在陳設中看見有一個青銅器,是有益的匜。把蓋揭開來看,蓋頂和器底都有銘,作器者是“浮公之孫公父宅”(公父是字,宅乃名)。這個器皿,記得在《寧壽鑒古》或《西清古鑒》上紀錄過。器之如匜而有蓋者。王國維以為是飲酒的兕觥。但這個公父宅匜既大而有蓋。銘文也明明說是匜,而且器和銘都不會是贗品,足見王國維的兕觥說也有點靠不住。古者匜與盤必相將,匜是盛水的器皿,無論盛熱水或冷水,都不妨有益。匜不當有蓋,我看是說不過去的。大約有蓋麵小的匜也可以盛酒,古人則稱之為兕觥吧。

因為警報的頻繁,在孫科那兒竟由十二點鍾捱到了三點過鍾。談了不少的話,會了不少的人,陳公博也是在這兒會著的。

一四

離開南京已是二十六號的清晨。真是湊巧,今天又是雨天。敵機在雨天是很少出動的,大約我真是在走運吧?

途中在某處吃中飯時,通過一次警報,但沒有聽見有什麽轟炸的聲音。又到陳誠那裏去,把去南京後的情形向他報告了。僅僅作了二十分鍾的逗留。

同行的趙處長,他的想早入上海的心似乎比我還要切。他很想在戒嚴時間以前趕進租界。他說,早點進租界,到四川菜館去吃頓夜飯,再進旅館去洗一次澡,可以舒服地睡他一夜。這,並不能說是怎樣的奢望:因為汽車上的一個整天實在是足以使人勞瘁。而且公路又不平,汽車總愛跳,在有一次過橋的時候,跳得很高,把兩人的頭都碰傷了。

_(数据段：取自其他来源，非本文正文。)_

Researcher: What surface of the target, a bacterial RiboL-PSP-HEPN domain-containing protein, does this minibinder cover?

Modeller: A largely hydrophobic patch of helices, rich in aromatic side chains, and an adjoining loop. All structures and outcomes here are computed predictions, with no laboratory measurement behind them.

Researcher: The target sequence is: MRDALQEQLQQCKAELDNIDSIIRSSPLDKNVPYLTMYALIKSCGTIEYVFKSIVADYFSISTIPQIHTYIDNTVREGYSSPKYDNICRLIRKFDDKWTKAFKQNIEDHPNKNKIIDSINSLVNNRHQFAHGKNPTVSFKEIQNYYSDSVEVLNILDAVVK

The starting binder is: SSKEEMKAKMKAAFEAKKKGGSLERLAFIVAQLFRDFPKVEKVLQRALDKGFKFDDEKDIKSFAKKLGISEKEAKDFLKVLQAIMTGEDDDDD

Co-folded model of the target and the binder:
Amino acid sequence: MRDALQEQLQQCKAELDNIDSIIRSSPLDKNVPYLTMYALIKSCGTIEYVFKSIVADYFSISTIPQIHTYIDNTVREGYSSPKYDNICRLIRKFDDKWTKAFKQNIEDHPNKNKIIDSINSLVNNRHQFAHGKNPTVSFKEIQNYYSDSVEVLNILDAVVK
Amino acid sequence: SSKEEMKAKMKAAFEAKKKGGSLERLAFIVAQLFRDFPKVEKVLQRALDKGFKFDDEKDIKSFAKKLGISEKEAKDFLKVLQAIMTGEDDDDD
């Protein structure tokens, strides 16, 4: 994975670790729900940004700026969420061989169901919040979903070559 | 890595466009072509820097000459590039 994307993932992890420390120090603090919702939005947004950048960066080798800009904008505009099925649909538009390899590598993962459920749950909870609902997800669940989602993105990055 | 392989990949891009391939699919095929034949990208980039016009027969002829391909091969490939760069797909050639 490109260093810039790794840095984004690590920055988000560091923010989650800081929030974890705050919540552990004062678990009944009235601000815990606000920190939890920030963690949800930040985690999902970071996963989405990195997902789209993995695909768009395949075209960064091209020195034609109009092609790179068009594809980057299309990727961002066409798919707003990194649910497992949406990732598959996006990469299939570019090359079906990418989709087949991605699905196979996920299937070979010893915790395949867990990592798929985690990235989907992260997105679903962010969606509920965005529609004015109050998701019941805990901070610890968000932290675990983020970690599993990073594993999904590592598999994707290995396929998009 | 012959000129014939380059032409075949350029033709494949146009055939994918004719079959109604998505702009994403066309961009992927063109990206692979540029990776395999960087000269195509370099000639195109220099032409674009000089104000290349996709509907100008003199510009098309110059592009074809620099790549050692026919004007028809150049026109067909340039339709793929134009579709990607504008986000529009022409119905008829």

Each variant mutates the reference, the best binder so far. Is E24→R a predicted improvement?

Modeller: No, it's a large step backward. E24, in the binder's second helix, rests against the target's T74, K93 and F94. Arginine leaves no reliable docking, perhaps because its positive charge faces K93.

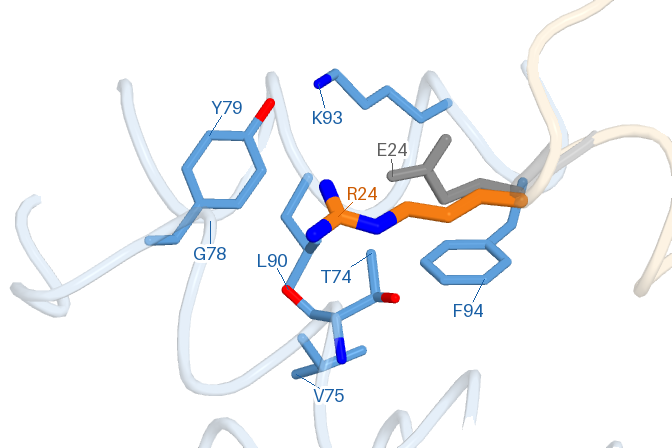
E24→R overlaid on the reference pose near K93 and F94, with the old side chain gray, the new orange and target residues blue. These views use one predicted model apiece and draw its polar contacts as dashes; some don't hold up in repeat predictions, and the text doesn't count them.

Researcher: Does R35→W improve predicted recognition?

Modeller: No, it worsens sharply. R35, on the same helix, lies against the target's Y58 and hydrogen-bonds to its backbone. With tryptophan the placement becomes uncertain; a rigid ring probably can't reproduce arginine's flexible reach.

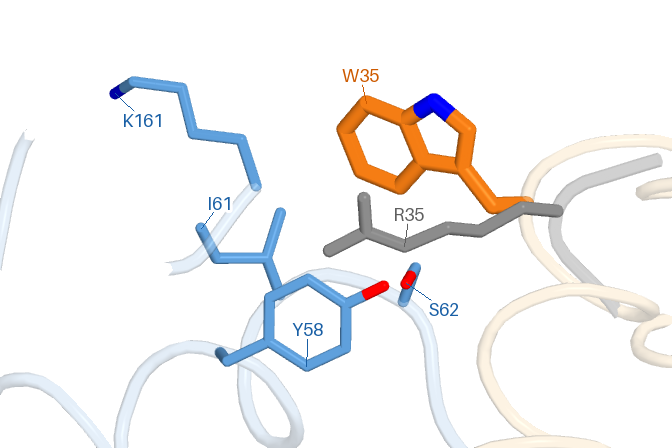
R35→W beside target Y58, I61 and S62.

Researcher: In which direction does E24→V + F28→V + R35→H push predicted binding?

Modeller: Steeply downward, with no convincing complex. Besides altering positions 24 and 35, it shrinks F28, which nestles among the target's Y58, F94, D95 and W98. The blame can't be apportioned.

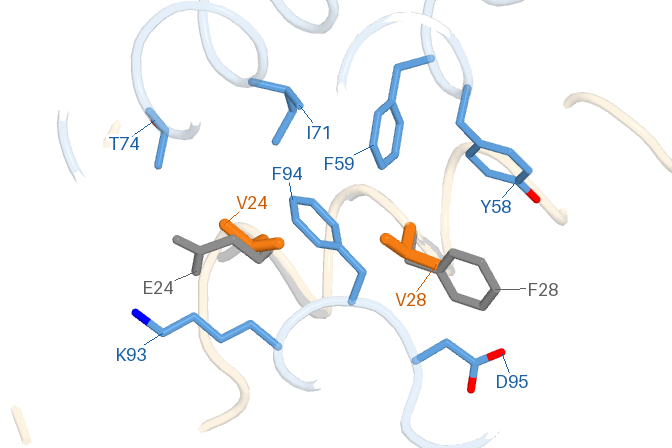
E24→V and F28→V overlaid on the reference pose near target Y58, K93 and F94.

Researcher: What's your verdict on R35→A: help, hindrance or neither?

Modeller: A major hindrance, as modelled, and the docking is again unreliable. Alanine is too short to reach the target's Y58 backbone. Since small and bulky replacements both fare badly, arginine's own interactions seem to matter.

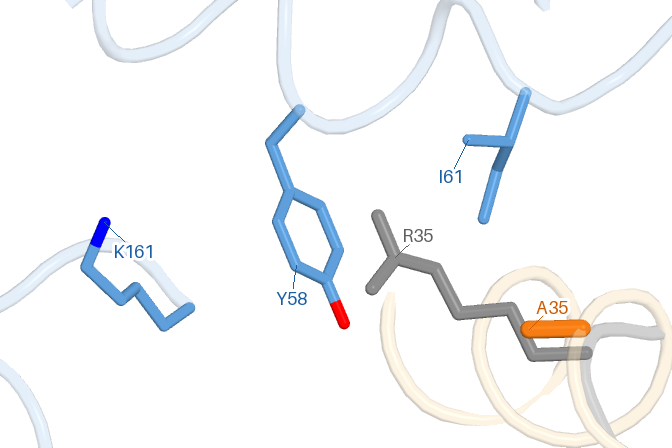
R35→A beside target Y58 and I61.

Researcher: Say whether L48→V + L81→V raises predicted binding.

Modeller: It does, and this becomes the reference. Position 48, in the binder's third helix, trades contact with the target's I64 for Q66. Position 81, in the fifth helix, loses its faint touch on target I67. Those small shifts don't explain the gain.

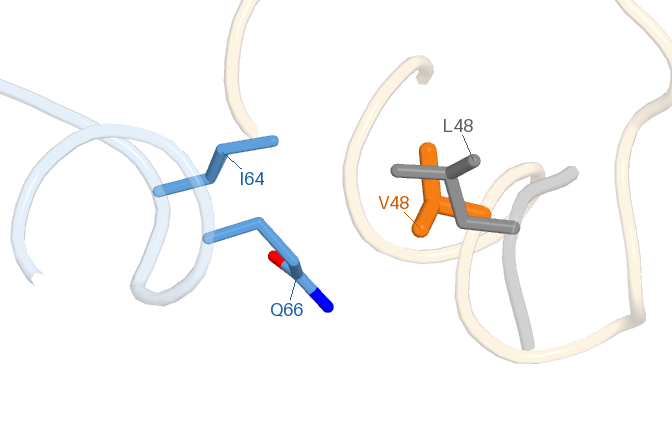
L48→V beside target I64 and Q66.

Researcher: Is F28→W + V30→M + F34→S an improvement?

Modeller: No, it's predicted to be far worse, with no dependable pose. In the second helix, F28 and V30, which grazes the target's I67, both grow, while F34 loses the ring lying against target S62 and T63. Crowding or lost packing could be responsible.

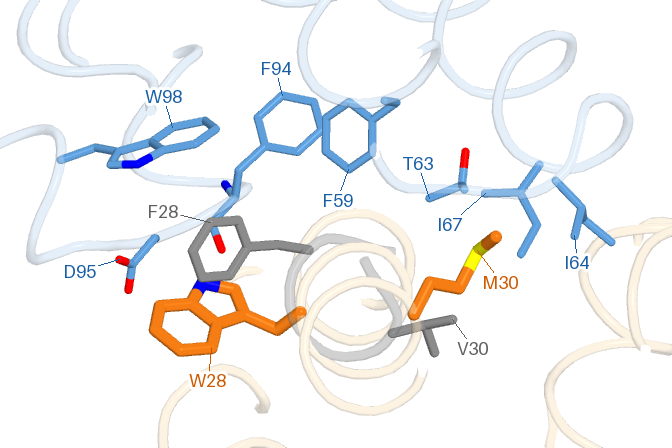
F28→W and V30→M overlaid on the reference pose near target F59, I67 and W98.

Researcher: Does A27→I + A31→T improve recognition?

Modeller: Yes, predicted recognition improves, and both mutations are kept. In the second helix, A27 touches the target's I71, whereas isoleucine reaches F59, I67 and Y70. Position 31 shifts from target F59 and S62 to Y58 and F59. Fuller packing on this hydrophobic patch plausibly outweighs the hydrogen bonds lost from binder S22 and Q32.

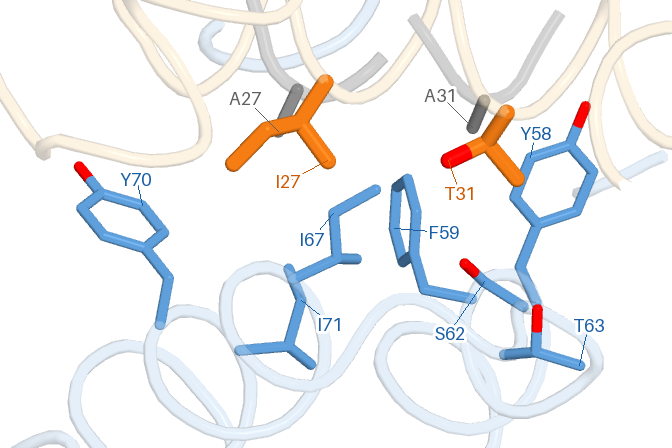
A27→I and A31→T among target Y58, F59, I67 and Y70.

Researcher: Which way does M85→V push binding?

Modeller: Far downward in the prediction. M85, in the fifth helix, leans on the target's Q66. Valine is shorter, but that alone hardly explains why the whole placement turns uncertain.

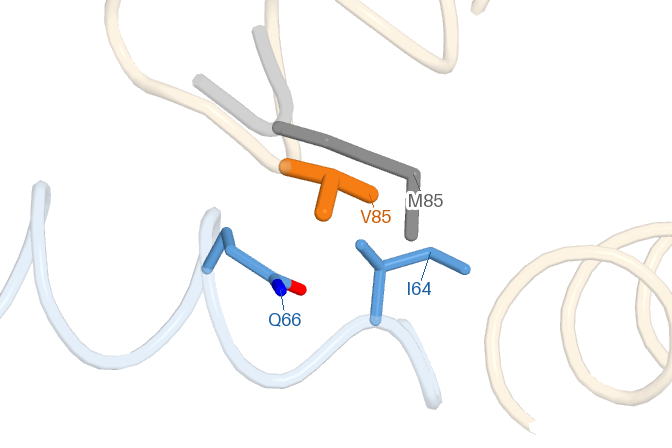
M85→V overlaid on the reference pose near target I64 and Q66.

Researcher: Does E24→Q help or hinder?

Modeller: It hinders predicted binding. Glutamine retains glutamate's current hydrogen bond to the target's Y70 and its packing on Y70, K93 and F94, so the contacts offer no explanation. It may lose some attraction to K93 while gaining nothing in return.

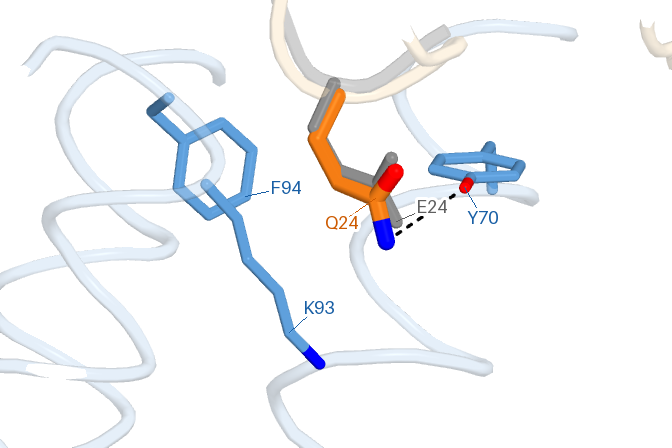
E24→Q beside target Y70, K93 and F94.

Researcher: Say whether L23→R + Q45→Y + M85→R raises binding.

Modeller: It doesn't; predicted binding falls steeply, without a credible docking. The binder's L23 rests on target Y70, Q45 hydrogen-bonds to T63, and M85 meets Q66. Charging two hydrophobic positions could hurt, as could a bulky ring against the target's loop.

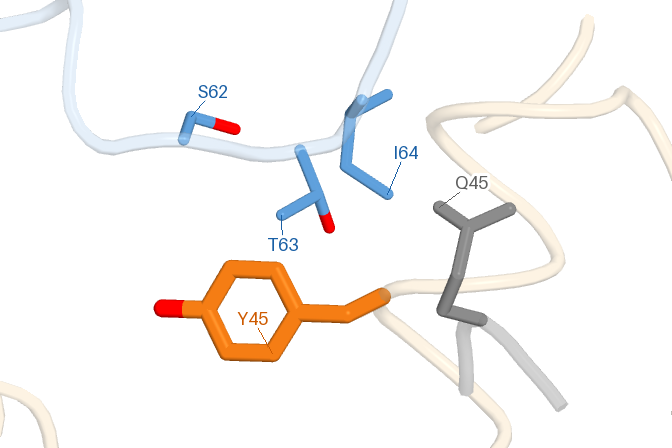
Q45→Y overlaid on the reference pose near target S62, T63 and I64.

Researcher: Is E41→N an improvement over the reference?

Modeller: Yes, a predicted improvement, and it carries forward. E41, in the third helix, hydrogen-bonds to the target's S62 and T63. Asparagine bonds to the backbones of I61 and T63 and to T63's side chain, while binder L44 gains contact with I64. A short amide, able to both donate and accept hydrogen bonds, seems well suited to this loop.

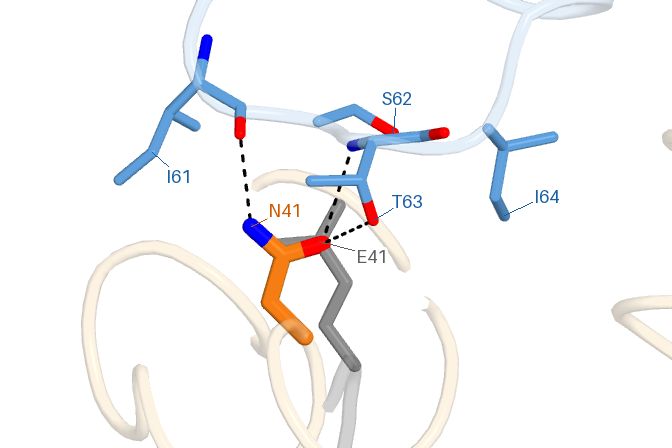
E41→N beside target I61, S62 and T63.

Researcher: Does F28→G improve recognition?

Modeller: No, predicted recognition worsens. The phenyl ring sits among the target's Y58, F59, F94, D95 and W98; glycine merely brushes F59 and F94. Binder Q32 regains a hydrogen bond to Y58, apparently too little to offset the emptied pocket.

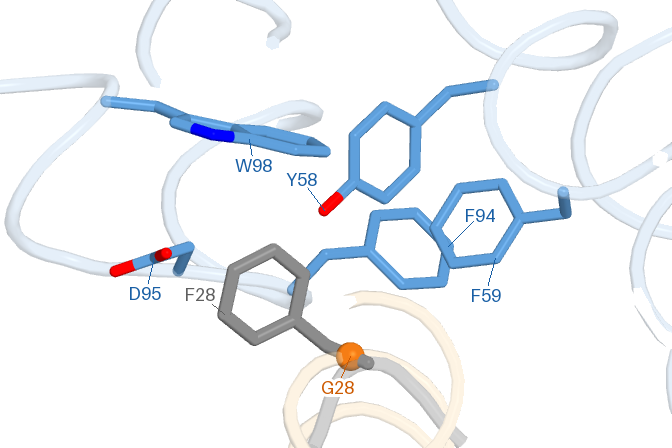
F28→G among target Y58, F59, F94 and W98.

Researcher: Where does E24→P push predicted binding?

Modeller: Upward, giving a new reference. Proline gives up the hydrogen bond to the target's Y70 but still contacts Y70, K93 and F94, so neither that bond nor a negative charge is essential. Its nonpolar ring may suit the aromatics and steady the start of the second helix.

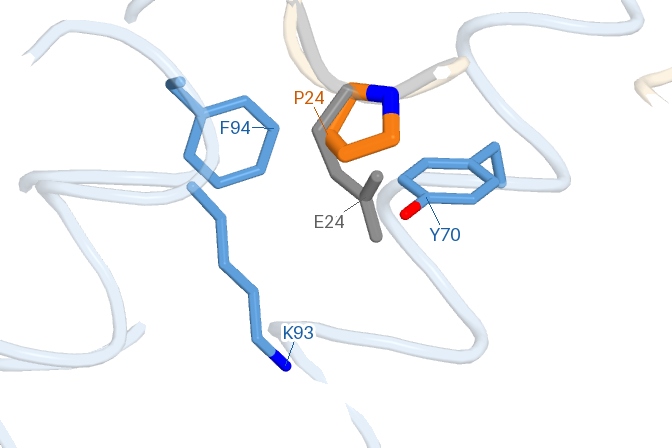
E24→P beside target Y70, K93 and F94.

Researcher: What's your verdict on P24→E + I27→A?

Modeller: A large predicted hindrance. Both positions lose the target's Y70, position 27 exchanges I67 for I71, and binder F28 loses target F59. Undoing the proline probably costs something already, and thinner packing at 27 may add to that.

但我自己是未敢樂觀的。上海附近的公路,我往返過多少遍,不平的程度更厲害,我不敢相信在戒嚴時間前便趕得進租界去。但我也不好說出來以敗壞別人的希望。人在有希望的時候,雖然吃苦總還有幾分甜頭。待到希望毀滅了,那純粹的苦會加倍地令人難受。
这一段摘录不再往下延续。